===== Data for analysis
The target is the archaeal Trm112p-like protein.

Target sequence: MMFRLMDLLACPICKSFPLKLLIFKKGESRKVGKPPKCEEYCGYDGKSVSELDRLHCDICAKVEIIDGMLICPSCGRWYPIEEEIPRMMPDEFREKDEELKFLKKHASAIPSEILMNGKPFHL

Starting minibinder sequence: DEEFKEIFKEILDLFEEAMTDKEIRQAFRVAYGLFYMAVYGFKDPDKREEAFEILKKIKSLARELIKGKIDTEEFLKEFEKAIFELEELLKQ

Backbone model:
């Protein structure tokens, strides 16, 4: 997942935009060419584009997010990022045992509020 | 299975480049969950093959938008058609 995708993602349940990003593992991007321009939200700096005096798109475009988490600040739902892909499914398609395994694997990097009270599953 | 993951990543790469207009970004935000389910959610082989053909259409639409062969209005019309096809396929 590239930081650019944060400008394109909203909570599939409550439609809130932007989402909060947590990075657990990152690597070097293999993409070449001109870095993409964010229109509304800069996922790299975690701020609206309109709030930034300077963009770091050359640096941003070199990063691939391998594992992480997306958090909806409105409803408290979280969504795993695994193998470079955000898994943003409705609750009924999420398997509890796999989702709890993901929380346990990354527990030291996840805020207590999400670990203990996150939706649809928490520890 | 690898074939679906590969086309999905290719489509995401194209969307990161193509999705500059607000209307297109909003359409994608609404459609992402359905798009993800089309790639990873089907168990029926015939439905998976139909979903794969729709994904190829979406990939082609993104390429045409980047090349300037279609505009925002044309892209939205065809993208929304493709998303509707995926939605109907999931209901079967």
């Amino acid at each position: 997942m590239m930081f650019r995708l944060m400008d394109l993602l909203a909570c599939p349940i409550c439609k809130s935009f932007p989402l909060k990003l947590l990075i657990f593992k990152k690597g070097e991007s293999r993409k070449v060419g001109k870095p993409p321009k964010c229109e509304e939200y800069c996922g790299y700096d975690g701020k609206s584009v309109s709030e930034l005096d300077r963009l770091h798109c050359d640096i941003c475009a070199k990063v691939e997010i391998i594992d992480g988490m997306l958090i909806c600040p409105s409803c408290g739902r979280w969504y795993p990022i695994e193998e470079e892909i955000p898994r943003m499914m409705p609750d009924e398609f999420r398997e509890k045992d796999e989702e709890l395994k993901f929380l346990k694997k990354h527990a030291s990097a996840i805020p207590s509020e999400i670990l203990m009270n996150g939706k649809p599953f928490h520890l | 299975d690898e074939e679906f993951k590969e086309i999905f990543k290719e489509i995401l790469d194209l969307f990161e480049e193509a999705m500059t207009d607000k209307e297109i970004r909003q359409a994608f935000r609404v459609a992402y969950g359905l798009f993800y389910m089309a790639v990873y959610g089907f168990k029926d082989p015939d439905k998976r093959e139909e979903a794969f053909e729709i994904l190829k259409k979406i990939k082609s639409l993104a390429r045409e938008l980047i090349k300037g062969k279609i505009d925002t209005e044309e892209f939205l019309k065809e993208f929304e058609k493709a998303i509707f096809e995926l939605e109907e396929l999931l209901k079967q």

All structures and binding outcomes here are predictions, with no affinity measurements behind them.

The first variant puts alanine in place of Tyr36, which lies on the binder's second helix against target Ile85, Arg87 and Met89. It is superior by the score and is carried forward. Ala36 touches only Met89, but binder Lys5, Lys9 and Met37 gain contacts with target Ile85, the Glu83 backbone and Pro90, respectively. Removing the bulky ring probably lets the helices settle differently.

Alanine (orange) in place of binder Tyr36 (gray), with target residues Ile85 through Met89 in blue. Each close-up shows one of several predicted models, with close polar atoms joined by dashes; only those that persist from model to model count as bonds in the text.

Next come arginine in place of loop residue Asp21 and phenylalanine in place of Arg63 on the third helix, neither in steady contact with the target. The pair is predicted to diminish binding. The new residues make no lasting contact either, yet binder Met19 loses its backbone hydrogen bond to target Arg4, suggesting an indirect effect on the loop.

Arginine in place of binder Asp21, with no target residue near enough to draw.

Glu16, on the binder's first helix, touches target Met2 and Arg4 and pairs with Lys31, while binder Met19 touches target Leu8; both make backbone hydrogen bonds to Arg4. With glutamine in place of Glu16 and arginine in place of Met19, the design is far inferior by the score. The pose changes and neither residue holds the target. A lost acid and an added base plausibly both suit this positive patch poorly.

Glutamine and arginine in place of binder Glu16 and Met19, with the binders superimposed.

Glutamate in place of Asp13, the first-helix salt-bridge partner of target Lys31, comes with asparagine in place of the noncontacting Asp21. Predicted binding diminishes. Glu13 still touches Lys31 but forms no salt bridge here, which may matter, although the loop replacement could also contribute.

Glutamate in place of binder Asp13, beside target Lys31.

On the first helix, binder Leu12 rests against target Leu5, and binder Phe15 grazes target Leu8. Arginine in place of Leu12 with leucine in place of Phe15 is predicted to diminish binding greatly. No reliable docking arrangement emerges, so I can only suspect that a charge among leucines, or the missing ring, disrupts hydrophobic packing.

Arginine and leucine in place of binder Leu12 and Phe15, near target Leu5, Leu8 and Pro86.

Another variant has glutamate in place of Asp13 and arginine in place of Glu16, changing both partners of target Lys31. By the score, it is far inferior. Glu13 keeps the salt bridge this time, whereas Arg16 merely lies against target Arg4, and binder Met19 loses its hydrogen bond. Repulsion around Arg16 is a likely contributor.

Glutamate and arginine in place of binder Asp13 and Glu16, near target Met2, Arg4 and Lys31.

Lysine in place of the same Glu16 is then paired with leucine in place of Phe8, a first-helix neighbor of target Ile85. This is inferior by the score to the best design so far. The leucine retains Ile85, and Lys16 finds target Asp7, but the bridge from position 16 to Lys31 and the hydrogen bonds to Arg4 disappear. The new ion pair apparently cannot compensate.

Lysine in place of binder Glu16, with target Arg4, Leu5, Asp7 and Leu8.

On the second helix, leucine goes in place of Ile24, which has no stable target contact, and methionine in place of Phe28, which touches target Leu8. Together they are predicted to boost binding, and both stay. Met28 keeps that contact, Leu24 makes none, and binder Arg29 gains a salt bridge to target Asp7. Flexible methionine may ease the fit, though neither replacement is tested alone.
==========
Every entry, from first to last, is to be reproduced exactly.

• _Reply to the exercise_
The target is the archaeal Trm112p-like protein.

Target sequence: MMFRLMDLLACPICKSFPLKLLIFKKGESRKVGKPPKCEEYCGYDGKSVSELDRLHCDICAKVEIIDGMLICPSCGRWYPIEEEIPRMMPDEFREKDEELKFLKKHASAIPSEILMNGKPFHL

Starting minibinder sequence: DEEFKEIFKEILDLFEEAMTDKEIRQAFRVAYGLFYMAVYGFKDPDKREEAFEILKKIKSLARELIKGKIDTEEFLKEFEKAIFELEELLKQ

Backbone model:
């Protein structure tokens, strides 16, 4: 997942935009060419584009997010990022045992509020 | 299975480049969950093959938008058609 995708993602349940990003593992991007321009939200700096005096798109475009988490600040739902892909499914398609395994694997990097009270599953 | 993951990543790469207009970004935000389910959610082989053909259409639409062969209005019309096809396929 590239930081650019944060400008394109909203909570599939409550439609809130932007989402909060947590990075657990990152690597070097293999993409070449001109870095993409964010229109509304800069996922790299975690701020609206309109709030930034300077963009770091050359640096941003070199990063691939391998594992992480997306958090909806409105409803408290979280969504795993695994193998470079955000898994943003409705609750009924999420398997509890796999989702709890993901929380346990990354527990030291996840805020207590999400670990203990996150939706649809928490520890 | 690898074939679906590969086309999905290719489509995401194209969307990161193509999705500059607000209307297109909003359409994608609404459609992402359905798009993800089309790639990873089907168990029926015939439905998976139909979903794969729709994904190829979406990939082609993104390429045409980047090349300037279609505009925002044309892209939205065809993208929304493709998303509707995926939605109907999931209901079967």
């Amino acid at each position: 997942m590239m930081f650019r995708l944060m400008d394109l993602l909203a909570c599939p349940i409550c439609k809130s935009f932007p989402l909060k990003l947590l990075i657990f593992k990152k690597g070097e991007s293999r993409k070449v060419g001109k870095p993409p321009k964010c229109e509304e939200y800069c996922g790299y700096d975690g701020k609206s584009v309109s709030e930034l005096d300077r963009l770091h798109c050359d640096i941003c475009a070199k990063v691939e997010i391998i594992d992480g988490m997306l958090i909806c600040p409105s409803c408290g739902r979280w969504y795993p990022i695994e193998e470079e892909i955000p898994r943003m499914m409705p609750d009924e398609f999420r398997e509890k045992d796999e989702e709890l395994k993901f929380l346990k694997k990354h527990a030291s990097a996840i805020p207590s509020e999400i670990l203990m009270n996150g939706k649809p599953f928490h520890l | 299975d690898e074939e679906f993951k590969e086309i999905f990543k290719e489509i995401l790469d194209l969307f990161e480049e193509a999705m500059t207009d607000k209307e297109i970004r909003q359409a994608f935000r609404v459609a992402y969950g359905l798009f993800y389910m089309a790639v990873y959610g089907f168990k029926d082989p015939d439905k998976r093959e139909e979903a794969f053909e729709i994904l190829k259409k979406i990939k082609s639409l993104a390429r045409e938008l980047i090349k300037g062969k279609i505009d925002t209005e044309e892209f939205l019309k065809e993208f929304e058609k493709a998303i509707f096809e995926l939605e109907e396929l999931l209901k079967q």

All structures and binding outcomes here are predictions, with no affinity measurements behind them.

The first variant puts alanine in place of Tyr36, which lies on the binder's second helix against target Ile85, Arg87 and Met89. It is superior by the score and is carried forward. Ala36 touches only Met89, but binder Lys5, Lys9 and Met37 gain contacts with target Ile85, the Glu83 backbone and Pro90, respectively. Removing the bulky ring probably lets the helices settle differently.

Alanine (orange) in place of binder Tyr36 (gray), with target residues Ile85 through Met89 in blue. Each close-up shows one of several predicted models, with close polar atoms joined by dashes; only those that persist from model to model count as bonds in the text.

Next come arginine in place of loop residue Asp21 and phenylalanine in place of Arg63 on the third helix, neither in steady contact with the target. The pair is predicted to diminish binding. The new residues make no lasting contact either, yet binder Met19 loses its backbone hydrogen bond to target Arg4, suggesting an indirect effect on the loop.

Arginine in place of binder Asp21, with no target residue near enough to draw.

Glu16, on the binder's first helix, touches target Met2 and Arg4 and pairs with Lys31, while binder Met19 touches target Leu8; both make backbone hydrogen bonds to Arg4. With glutamine in place of Glu16 and arginine in place of Met19, the design is far inferior by the score. The pose changes and neither residue holds the target. A lost acid and an added base plausibly both suit this positive patch poorly.

Glutamine and arginine in place of binder Glu16 and Met19, with the binders superimposed.

Glutamate in place of Asp13, the first-helix salt-bridge partner of target Lys31, comes with asparagine in place of the noncontacting Asp21. Predicted binding diminishes. Glu13 still touches Lys31 but forms no salt bridge here, which may matter, although the loop replacement could also contribute.

Glutamate in place of binder Asp13, beside target Lys31.

On the first helix, binder Leu12 rests against target Leu5, and binder Phe15 grazes target Leu8. Arginine in place of Leu12 with leucine in place of Phe15 is predicted to diminish binding greatly. No reliable docking arrangement emerges, so I can only suspect that a charge among leucines, or the missing ring, disrupts hydrophobic packing.

Arginine and leucine in place of binder Leu12 and Phe15, near target Leu5, Leu8 and Pro86.

Another variant has glutamate in place of Asp13 and arginine in place of Glu16, changing both partners of target Lys31. By the score, it is far inferior. Glu13 keeps the salt bridge this time, whereas Arg16 merely lies against target Arg4, and binder Met19 loses its hydrogen bond. Repulsion around Arg16 is a likely contributor.

Glutamate and arginine in place of binder Asp13 and Glu16, near target Met2, Arg4 and Lys31.

Lysine in place of the same Glu16 is then paired with leucine in place of Phe8, a first-helix neighbor of target Ile85. This is inferior by the score to the best design so far. The leucine retains Ile85, and Lys16 finds target Asp7, but the bridge from position 16 to Lys31 and the hydrogen bonds to Arg4 disappear. The new ion pair apparently cannot compensate.

Lysine in place of binder Glu16, with target Arg4, Leu5, Asp7 and Leu8.

On the second helix, leucine goes in place of Ile24, which has no stable target contact, and methionine in place of Phe28, which touches target Leu8. Together they are predicted to boost binding, and both stay. Met28 keeps that contact, Leu24 makes none, and binder Arg29 gains a salt bridge to target Asp7. Flexible methionine may ease the fit, though neither replacement is tested alone.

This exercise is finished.